§ **Your goal**:
Go through the lines below and copy any that hold the string "factor".

[Recorded data]
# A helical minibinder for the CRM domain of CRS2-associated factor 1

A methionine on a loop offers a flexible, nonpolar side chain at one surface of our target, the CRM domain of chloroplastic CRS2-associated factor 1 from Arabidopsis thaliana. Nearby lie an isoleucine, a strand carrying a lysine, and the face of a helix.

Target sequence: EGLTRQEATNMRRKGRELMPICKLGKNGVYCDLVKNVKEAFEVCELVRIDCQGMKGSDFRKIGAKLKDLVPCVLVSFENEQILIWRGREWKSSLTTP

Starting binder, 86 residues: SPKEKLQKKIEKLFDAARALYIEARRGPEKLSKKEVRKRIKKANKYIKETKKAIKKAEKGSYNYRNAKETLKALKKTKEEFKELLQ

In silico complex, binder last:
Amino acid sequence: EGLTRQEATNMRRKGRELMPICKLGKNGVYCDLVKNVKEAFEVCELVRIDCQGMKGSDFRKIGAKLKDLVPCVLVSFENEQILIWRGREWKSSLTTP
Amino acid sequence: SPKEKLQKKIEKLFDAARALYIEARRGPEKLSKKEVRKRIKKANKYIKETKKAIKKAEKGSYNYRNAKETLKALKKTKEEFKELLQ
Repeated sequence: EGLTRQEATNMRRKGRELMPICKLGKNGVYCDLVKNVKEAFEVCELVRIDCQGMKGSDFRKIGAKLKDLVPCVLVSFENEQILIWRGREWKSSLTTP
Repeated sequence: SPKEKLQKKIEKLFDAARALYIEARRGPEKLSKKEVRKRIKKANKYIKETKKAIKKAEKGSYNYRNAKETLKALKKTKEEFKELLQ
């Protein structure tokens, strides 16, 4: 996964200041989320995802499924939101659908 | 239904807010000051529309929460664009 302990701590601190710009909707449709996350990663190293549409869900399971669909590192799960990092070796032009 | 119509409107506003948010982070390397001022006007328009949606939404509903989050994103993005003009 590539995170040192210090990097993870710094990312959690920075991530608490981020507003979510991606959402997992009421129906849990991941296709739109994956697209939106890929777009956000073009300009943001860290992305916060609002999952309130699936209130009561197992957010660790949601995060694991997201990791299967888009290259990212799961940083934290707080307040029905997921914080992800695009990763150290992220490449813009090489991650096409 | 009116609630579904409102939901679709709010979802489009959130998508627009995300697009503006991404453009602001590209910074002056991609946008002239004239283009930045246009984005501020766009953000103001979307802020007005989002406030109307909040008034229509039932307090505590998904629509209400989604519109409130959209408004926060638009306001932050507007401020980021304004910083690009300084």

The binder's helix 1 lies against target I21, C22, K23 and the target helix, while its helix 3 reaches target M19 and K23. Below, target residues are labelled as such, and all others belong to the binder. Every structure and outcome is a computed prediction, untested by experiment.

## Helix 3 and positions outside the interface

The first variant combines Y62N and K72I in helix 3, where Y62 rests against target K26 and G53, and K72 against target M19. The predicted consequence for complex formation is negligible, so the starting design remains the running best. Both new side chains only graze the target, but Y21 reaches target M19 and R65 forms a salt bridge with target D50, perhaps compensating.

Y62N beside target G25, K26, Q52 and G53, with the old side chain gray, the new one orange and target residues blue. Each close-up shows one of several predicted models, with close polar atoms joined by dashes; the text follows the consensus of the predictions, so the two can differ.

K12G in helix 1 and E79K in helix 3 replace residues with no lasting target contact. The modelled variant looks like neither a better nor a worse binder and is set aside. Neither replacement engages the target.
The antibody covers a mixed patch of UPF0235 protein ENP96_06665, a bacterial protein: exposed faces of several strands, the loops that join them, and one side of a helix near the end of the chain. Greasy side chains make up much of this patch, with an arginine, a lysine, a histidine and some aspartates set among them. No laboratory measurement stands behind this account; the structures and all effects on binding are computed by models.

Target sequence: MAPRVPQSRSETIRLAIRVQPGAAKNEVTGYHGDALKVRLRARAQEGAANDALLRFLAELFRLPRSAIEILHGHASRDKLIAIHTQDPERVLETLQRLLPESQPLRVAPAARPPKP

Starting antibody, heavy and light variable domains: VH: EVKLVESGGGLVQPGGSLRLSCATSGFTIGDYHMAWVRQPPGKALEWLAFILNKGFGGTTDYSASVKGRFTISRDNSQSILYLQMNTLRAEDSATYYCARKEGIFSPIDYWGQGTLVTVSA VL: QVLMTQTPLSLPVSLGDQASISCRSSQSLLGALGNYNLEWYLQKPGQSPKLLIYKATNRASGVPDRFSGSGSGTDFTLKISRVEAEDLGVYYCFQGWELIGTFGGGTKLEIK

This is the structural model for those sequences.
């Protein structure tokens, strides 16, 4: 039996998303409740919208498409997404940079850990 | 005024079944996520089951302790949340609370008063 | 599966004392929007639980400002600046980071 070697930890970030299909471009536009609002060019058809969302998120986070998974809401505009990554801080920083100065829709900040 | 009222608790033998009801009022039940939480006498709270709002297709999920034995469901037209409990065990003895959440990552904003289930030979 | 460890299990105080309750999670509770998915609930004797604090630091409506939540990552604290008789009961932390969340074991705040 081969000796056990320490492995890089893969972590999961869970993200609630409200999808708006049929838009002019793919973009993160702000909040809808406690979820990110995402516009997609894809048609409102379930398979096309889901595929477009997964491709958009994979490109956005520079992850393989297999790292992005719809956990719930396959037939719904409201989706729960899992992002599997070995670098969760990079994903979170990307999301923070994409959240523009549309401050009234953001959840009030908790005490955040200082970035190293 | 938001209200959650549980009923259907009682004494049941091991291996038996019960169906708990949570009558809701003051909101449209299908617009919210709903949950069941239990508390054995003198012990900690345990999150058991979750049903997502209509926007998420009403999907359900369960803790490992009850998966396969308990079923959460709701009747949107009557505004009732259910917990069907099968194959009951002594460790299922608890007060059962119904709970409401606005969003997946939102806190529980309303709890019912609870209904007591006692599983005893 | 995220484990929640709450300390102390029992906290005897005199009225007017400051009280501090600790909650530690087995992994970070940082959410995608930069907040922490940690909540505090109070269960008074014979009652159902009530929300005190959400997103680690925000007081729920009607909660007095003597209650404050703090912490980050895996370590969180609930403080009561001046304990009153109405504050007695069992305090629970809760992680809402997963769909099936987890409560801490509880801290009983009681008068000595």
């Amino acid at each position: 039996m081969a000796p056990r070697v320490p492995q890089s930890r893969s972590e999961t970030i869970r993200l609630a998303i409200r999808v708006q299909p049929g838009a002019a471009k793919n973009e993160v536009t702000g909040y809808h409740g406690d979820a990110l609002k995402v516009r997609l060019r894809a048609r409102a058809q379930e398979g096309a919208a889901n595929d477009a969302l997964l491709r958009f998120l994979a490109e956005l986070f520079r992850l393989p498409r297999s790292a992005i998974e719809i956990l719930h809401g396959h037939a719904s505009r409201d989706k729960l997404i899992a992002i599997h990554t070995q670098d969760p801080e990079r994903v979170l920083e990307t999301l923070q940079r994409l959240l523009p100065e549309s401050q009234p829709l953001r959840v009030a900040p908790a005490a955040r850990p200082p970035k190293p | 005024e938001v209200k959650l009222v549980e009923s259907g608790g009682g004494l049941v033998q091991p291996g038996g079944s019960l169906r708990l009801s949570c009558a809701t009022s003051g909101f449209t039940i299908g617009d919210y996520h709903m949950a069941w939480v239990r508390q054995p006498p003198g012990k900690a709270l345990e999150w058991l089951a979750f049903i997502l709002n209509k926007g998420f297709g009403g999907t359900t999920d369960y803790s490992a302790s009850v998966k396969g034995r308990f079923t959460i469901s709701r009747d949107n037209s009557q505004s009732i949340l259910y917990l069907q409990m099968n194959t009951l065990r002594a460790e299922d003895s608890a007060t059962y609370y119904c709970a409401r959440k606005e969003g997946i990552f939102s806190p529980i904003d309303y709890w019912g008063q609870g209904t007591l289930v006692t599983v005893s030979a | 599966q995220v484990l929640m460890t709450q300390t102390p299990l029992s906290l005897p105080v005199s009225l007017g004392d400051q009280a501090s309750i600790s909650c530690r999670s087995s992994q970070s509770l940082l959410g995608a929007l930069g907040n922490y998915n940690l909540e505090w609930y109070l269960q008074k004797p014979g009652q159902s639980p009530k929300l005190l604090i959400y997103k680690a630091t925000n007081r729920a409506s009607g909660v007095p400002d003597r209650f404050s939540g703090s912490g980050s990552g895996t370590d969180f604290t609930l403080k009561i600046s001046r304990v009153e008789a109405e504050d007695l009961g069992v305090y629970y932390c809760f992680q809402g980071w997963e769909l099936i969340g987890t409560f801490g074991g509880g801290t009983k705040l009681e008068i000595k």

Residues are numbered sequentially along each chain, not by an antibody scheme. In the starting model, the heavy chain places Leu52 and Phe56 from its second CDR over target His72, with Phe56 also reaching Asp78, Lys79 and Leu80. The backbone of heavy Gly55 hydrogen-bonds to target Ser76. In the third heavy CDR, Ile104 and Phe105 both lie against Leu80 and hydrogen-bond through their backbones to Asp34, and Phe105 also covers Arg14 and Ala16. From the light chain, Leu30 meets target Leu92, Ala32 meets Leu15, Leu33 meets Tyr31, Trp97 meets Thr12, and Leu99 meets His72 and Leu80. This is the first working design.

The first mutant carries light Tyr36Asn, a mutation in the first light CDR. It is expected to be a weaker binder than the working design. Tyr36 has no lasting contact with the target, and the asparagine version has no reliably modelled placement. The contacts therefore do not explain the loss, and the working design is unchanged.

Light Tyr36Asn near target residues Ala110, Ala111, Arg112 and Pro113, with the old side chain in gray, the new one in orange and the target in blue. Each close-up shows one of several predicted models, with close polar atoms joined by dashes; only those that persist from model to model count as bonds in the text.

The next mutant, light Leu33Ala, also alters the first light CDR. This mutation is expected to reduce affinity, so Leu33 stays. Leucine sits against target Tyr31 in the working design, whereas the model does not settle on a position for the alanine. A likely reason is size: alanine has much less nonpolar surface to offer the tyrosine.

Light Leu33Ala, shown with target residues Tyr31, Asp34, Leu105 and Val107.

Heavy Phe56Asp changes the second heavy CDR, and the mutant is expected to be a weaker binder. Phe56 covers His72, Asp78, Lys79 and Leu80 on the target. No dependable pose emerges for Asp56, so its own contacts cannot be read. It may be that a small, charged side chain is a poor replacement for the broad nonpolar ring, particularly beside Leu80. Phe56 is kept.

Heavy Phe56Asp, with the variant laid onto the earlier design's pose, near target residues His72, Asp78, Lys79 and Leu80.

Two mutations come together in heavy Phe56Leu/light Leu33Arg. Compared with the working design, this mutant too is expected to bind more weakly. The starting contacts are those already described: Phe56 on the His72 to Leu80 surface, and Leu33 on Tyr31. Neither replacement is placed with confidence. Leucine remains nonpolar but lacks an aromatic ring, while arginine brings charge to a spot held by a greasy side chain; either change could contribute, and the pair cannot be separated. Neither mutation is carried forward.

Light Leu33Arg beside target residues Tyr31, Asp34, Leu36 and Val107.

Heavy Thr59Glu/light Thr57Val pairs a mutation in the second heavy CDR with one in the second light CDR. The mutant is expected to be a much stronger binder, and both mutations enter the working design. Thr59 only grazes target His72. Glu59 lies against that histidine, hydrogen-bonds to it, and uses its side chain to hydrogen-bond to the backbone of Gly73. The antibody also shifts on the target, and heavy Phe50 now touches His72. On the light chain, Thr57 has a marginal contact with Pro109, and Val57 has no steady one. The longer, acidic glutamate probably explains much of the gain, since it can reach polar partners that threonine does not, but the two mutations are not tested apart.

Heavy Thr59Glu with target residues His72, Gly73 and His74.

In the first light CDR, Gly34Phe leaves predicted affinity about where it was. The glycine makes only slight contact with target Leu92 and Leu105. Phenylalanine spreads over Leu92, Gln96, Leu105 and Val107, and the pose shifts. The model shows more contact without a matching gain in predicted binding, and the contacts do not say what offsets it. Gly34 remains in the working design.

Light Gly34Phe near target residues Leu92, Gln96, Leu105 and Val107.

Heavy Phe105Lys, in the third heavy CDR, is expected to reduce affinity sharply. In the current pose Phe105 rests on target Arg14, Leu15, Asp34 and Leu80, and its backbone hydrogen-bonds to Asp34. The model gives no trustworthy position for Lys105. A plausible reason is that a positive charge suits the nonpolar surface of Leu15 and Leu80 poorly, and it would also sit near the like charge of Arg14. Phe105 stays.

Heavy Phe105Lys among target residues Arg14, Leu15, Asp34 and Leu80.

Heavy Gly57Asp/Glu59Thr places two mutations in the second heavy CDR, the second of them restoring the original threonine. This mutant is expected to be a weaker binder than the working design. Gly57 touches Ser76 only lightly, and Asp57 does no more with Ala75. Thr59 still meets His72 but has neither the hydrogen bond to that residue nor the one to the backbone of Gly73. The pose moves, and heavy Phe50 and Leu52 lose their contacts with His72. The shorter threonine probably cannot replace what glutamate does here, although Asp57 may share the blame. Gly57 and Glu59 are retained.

§ **Result**:
# A helical minibinder for the CRM domain of CRS2-associated factor 1
A methionine on a loop offers a flexible, nonpolar side chain at one surface of our target, the CRM domain of chloroplastic CRS2-associated factor 1 from Arabidopsis thaliana. Nearby lie an isoleucine, a strand carrying a lysine, and the face of a helix.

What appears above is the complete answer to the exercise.